Your assignment: Scan the records below for the line with "Tutor: The complexes" and the line with "Student: What does". Repeat those two lines and every line between them exactly, and nothing else.

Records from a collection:
□ □ □ □ □ □ □
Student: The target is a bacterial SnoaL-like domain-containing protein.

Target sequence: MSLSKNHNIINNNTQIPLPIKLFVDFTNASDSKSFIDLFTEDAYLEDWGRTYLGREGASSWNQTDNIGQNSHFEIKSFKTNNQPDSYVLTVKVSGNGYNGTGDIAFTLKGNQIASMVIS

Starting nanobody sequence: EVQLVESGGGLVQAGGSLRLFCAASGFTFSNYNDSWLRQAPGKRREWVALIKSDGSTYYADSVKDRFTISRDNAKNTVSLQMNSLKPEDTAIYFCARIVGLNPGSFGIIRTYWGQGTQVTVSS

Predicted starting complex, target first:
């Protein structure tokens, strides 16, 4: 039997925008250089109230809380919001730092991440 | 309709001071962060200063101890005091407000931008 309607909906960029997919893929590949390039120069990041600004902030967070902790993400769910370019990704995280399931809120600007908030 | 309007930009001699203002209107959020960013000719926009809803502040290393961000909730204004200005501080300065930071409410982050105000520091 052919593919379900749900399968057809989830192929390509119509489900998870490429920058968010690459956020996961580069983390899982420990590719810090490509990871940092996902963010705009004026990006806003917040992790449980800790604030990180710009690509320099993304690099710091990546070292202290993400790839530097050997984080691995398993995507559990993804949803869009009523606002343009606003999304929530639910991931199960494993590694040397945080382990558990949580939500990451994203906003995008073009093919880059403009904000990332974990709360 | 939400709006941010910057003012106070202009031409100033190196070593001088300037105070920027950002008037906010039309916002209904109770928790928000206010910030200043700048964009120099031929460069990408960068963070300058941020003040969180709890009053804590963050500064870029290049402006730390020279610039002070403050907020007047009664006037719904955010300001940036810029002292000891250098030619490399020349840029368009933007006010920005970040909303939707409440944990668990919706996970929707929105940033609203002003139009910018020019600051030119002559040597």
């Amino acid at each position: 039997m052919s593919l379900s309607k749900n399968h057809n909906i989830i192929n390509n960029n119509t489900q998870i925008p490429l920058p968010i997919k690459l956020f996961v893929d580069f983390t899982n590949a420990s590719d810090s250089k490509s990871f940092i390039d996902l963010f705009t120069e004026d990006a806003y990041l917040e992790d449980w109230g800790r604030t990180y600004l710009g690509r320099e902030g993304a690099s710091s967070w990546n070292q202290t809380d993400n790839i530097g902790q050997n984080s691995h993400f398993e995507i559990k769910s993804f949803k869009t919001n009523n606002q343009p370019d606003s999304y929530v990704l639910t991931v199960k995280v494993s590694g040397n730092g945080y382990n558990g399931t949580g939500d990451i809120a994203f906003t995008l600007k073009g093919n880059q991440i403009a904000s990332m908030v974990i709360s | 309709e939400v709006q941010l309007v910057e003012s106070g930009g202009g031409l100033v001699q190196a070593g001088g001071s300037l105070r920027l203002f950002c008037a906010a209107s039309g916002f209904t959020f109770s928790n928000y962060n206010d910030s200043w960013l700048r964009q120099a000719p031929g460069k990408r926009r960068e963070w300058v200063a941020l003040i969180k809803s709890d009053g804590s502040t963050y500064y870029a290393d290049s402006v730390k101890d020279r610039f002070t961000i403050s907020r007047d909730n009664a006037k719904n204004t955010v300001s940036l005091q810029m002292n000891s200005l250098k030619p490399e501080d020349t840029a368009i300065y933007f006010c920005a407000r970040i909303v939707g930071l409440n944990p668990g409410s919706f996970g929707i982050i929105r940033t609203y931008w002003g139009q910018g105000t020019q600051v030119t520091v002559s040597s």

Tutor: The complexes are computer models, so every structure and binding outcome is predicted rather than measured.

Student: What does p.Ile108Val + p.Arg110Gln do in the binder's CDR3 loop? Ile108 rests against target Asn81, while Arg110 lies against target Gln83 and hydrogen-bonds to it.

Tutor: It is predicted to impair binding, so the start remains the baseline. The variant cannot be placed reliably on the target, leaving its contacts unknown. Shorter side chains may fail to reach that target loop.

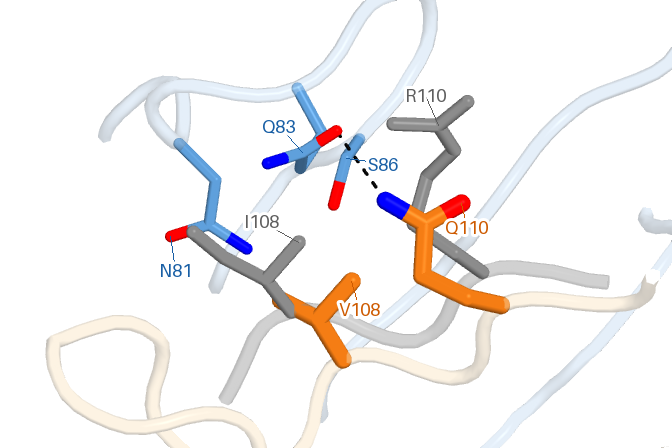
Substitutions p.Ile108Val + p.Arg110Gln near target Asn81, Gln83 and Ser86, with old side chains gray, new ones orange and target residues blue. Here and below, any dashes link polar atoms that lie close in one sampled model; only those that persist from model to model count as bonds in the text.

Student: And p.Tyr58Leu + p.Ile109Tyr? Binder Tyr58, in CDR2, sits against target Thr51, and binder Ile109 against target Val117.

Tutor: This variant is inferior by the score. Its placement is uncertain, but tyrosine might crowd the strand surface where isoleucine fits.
□ □ □ □ □ □ □
Task solution:
Tutor: The complexes are computer models, so every structure and binding outcome is predicted rather than measured.

Student: What does p.Ile108Val + p.Arg110Gln do in the binder's CDR3 loop? Ile108 rests against target Asn81, while Arg110 lies against target Gln83 and hydrogen-bonds to it.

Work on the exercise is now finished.